Stepping Hill Hospital, Stockport NHS Hospital Trust, Poplar grove, Stockport, UK.
Stepping Hill Hospital, Stockport NHS Hospital Trust, Poplar grove, Stockport, UK.
Foot (Edinb). 2023 Sep;56:101991. doi: 10.1016/j.foot.2023.101991. Epub 2023 Mar 5.
Various modalities of fixation have been proposed for Lisfranc injuries. Memory staple fixation offers a simple option for transarticular fixation in suitable fracture configuration with no diaphyseal extension. However there is little evidence available in the literature regarding its efficacy and patient reported outcomes. Aim of the study was to present the long term outcomes of Lisfranc injuries treated with memory staple fixation and patient reported outcomes at average follow-up of four years.
This was a retrospective analysis of all the patients who underwent fixation for Lisfranc injury using shape memory alloy (Nitinol) staples from December 2010 to October 2018. Patient demography, mechanism of injury, classification of Lisfranc injury, duration of followup, complication, revision surgery, implant removal and patient reported outcomes (AOFAS midfoot score) was noted.
31 patients satisfied the inclusion criteria. Mean age was 50 years and 17 patients were females. 54 % patients reported low to moderate energy trauma which included simple fall from standing height or twisting injury. 28 (90.3 %) had B2 type of fracture pattern. 13 had fixation with staples only, 15 with a staple and home run screw. No patient had primary fusion. One patient had superficial infection treated with antibiotics only. Three patients developed symptomatic arthritis, out of which one proceeded to fusion. Six had implant removal for hardware related symptoms. Average AOFAS midfoot score at average four years follow-up was 77.8 which are satisfactory.

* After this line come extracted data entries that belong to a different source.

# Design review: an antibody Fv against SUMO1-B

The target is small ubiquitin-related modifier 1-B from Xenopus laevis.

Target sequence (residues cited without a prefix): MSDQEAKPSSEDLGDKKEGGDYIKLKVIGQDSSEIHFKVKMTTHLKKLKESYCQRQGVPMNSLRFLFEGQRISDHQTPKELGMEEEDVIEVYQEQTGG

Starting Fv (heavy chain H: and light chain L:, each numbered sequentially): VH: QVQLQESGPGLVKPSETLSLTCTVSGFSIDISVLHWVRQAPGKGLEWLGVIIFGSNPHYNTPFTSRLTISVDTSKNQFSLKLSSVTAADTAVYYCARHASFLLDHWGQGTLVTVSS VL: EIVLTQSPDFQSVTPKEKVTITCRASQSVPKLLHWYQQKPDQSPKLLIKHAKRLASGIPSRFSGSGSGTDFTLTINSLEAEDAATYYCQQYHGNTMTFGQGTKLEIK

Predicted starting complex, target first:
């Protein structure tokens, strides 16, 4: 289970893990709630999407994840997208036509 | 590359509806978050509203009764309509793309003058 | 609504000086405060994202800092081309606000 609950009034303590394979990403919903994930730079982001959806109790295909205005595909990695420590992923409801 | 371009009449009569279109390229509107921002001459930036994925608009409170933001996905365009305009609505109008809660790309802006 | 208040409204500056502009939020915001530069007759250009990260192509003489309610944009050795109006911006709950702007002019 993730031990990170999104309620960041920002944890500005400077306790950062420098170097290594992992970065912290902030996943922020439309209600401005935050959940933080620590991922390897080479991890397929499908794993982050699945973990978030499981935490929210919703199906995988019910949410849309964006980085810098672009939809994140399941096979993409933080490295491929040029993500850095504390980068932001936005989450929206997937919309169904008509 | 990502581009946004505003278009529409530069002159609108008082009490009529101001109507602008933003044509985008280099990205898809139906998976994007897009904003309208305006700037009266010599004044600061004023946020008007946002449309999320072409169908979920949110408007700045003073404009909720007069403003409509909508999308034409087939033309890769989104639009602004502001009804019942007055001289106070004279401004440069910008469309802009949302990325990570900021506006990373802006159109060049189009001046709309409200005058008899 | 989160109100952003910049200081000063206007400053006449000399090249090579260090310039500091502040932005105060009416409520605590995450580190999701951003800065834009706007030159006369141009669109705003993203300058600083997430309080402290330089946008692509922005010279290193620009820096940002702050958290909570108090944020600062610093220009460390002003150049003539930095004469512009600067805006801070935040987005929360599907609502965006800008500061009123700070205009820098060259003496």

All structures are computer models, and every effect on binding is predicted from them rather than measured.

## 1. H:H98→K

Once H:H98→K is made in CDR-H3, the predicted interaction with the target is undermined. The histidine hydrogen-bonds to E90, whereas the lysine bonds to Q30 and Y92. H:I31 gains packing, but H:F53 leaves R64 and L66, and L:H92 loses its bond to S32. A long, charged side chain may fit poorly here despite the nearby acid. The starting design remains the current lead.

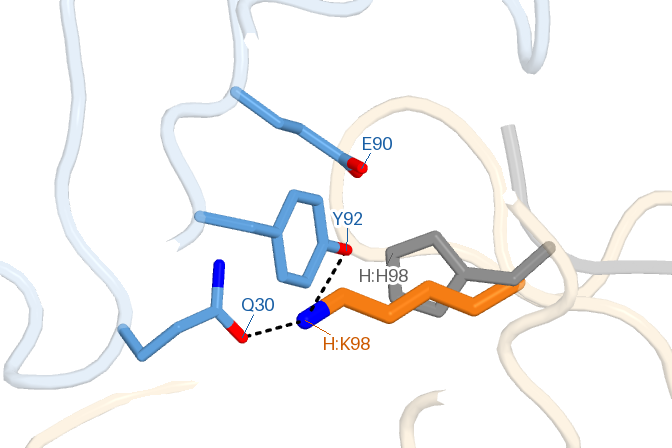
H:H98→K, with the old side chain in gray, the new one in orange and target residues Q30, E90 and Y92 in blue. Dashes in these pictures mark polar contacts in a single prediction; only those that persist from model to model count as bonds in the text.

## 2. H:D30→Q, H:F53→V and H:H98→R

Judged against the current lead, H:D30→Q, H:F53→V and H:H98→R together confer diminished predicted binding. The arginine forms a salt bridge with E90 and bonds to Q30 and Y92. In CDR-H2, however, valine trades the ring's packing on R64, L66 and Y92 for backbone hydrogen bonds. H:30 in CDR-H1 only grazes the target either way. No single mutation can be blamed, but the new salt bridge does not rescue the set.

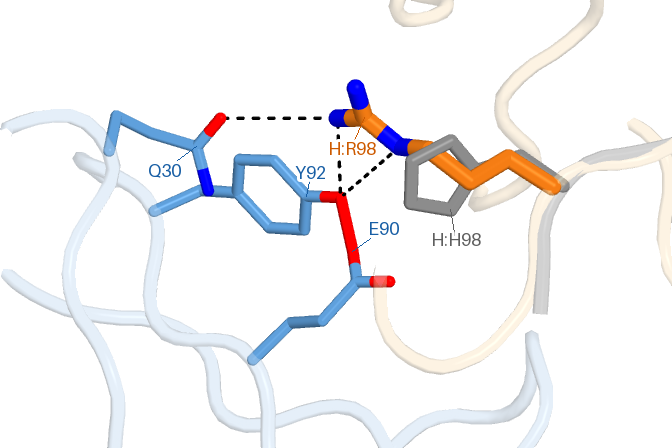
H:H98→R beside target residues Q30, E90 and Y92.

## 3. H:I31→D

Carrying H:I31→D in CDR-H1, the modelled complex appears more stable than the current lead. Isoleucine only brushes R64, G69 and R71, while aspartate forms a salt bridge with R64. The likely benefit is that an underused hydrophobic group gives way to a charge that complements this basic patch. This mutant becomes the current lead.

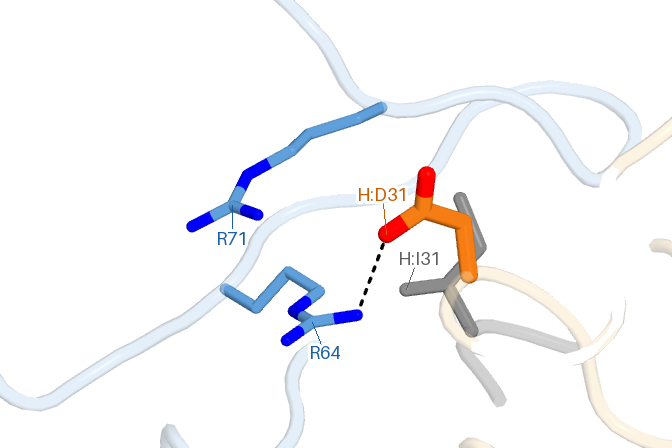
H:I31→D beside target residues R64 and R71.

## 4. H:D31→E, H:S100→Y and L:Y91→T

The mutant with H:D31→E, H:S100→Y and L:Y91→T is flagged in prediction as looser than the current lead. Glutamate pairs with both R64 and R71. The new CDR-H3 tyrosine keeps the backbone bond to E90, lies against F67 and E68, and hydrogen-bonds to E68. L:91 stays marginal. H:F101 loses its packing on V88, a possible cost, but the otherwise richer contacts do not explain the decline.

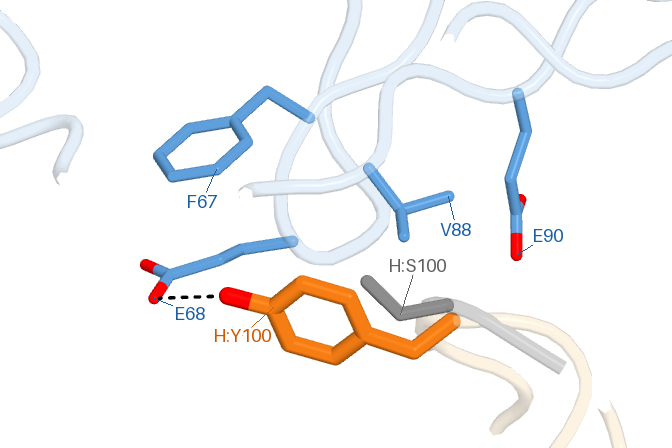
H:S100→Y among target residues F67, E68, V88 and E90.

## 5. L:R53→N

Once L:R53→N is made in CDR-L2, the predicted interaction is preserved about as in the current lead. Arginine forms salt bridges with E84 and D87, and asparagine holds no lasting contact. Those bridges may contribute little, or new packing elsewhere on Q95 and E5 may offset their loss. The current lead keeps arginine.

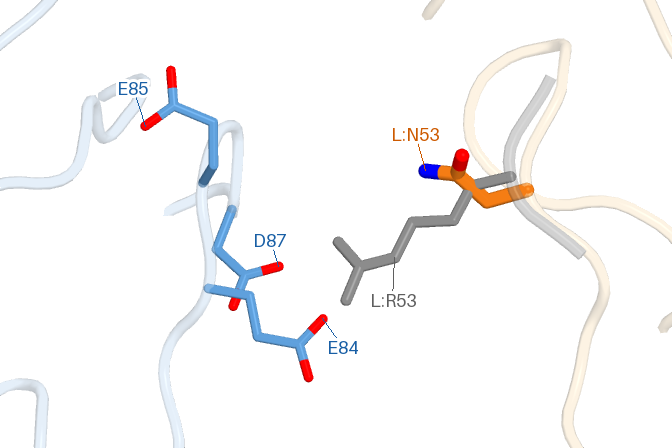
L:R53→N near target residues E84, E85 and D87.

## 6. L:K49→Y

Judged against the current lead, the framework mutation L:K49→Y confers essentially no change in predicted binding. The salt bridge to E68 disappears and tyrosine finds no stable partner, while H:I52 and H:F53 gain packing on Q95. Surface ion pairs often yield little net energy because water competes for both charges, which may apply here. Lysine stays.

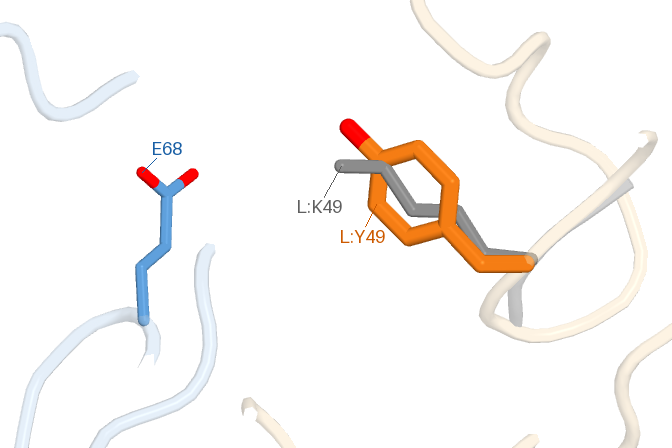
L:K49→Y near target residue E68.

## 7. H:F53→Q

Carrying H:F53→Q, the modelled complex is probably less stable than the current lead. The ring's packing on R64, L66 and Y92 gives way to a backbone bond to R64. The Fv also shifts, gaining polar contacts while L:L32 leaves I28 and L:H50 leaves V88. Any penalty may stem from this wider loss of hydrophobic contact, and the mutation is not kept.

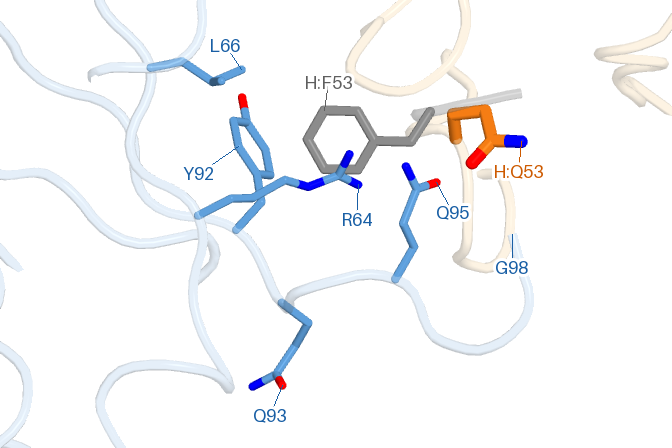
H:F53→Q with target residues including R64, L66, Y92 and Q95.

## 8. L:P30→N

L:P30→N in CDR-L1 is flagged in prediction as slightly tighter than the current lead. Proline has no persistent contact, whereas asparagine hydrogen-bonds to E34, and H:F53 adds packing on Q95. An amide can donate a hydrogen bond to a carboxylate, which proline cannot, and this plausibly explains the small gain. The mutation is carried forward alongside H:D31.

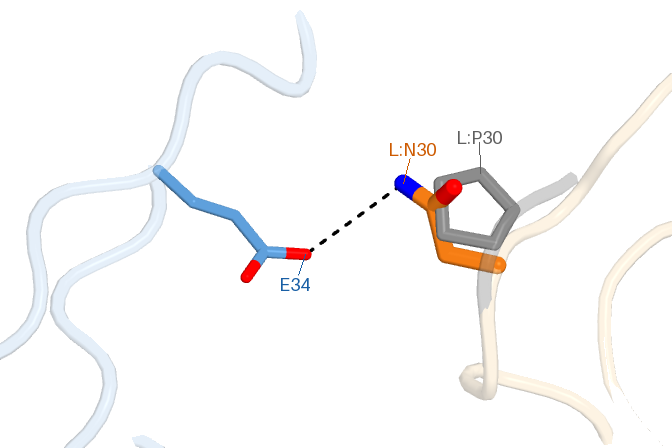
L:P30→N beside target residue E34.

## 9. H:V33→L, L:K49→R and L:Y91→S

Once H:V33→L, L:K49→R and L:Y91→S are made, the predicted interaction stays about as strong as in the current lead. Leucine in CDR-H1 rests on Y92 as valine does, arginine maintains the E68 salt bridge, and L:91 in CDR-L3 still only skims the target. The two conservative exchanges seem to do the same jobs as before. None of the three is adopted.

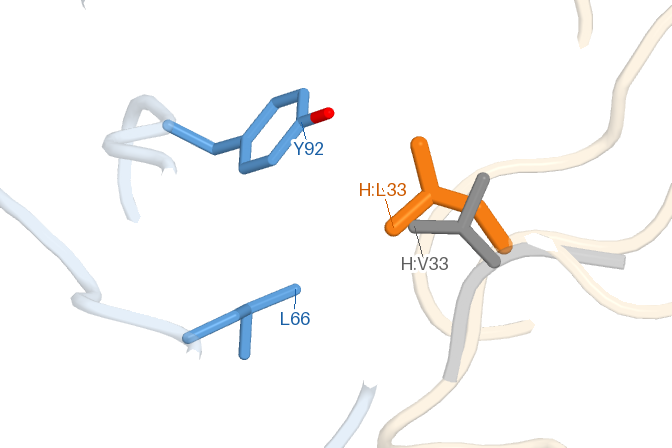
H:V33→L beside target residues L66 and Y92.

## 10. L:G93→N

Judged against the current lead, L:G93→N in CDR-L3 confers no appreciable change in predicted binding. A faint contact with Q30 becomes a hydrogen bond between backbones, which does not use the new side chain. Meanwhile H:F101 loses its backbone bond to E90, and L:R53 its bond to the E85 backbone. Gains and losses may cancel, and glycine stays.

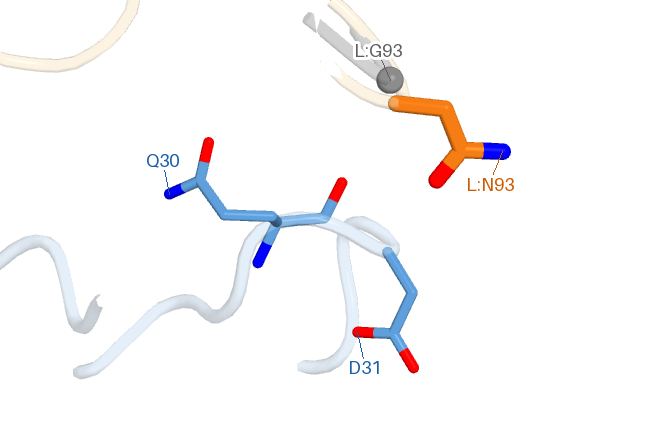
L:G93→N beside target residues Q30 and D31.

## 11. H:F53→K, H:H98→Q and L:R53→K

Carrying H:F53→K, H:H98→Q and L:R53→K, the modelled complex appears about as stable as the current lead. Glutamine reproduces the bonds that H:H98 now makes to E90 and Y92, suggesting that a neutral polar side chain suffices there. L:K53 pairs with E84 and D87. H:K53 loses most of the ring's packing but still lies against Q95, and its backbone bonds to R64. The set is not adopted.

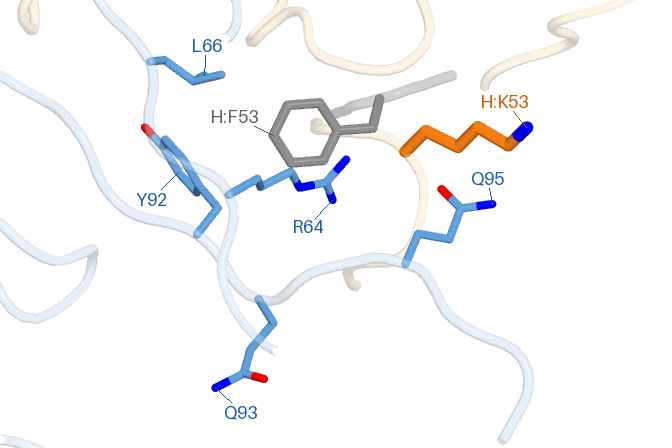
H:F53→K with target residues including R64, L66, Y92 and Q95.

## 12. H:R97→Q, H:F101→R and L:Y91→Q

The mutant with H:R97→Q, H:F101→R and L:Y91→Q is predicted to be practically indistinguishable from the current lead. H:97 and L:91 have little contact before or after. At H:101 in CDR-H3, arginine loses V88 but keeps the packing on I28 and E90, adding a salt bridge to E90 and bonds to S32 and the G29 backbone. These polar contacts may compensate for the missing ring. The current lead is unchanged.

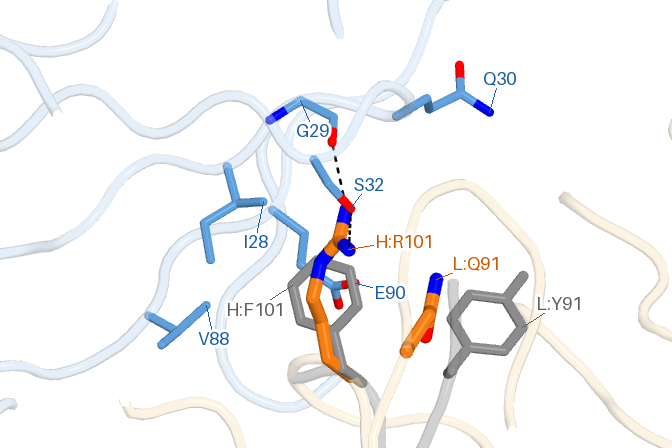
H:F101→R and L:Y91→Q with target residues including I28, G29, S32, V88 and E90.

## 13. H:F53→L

This paper highlights good outcome following memory staple fixation for Lisfranc injuries. We believe staples are more suited for the dorsal buttressing that is typically required and provide stable, reproducible fixation Our findings also suggest less need for implant removal compared to transarticular screw or plate fixation though larger studies would be required to make definitive conclusions.
各种固定方式已被用于治疗 Lisfranc 损伤。记忆合金钉(Nitinol)提供了一种简单的经关节内固定选择,适用于无骨干延伸的特定骨折类型。然而,文献中关于其疗效和患者报告结果的证据很少。本研究旨在介绍采用记忆合金钉治疗 Lisfranc 损伤的长期结果和平均随访 4 年的患者报告结果。
这是一项回顾性分析,纳入 2010 年 12 月至 2018 年 10 月期间采用形状记忆合金(Nitinol)钉固定治疗 Lisfranc 损伤的所有患者。记录患者人口统计学、损伤机制、Lisfranc 损伤分类、随访时间、并发症、翻修手术、植入物取出和患者报告结果(AOFAS 中足评分)。
31 例患者符合纳入标准。平均年龄为 50 岁,女性 17 例。54%的患者报告为低至中度能量创伤,包括简单的站立高度摔倒或扭伤。28 例(90.3%)为 B2 型骨折模式。13 例仅用钉固定,15 例用钉和 Home Run 螺钉固定。没有患者进行了初次融合。1 例患者发生浅表感染,仅用抗生素治疗。3 例出现症状性关节炎,其中 1 例进行了融合。6 例因与植入物相关的症状取出植入物。平均随访 4 年时的 AOFAS 中足评分平均为 77.8,结果令人满意。
本文强调了记忆合金钉固定 Lisfranc 损伤的良好结果。我们认为,钉更适合通常需要的背侧支撑,提供稳定、可重复的固定。我们的发现还表明,与经关节螺钉或钢板固定相比,需要取出植入物的情况较少,尽管需要更大规模的研究才能得出明确的结论。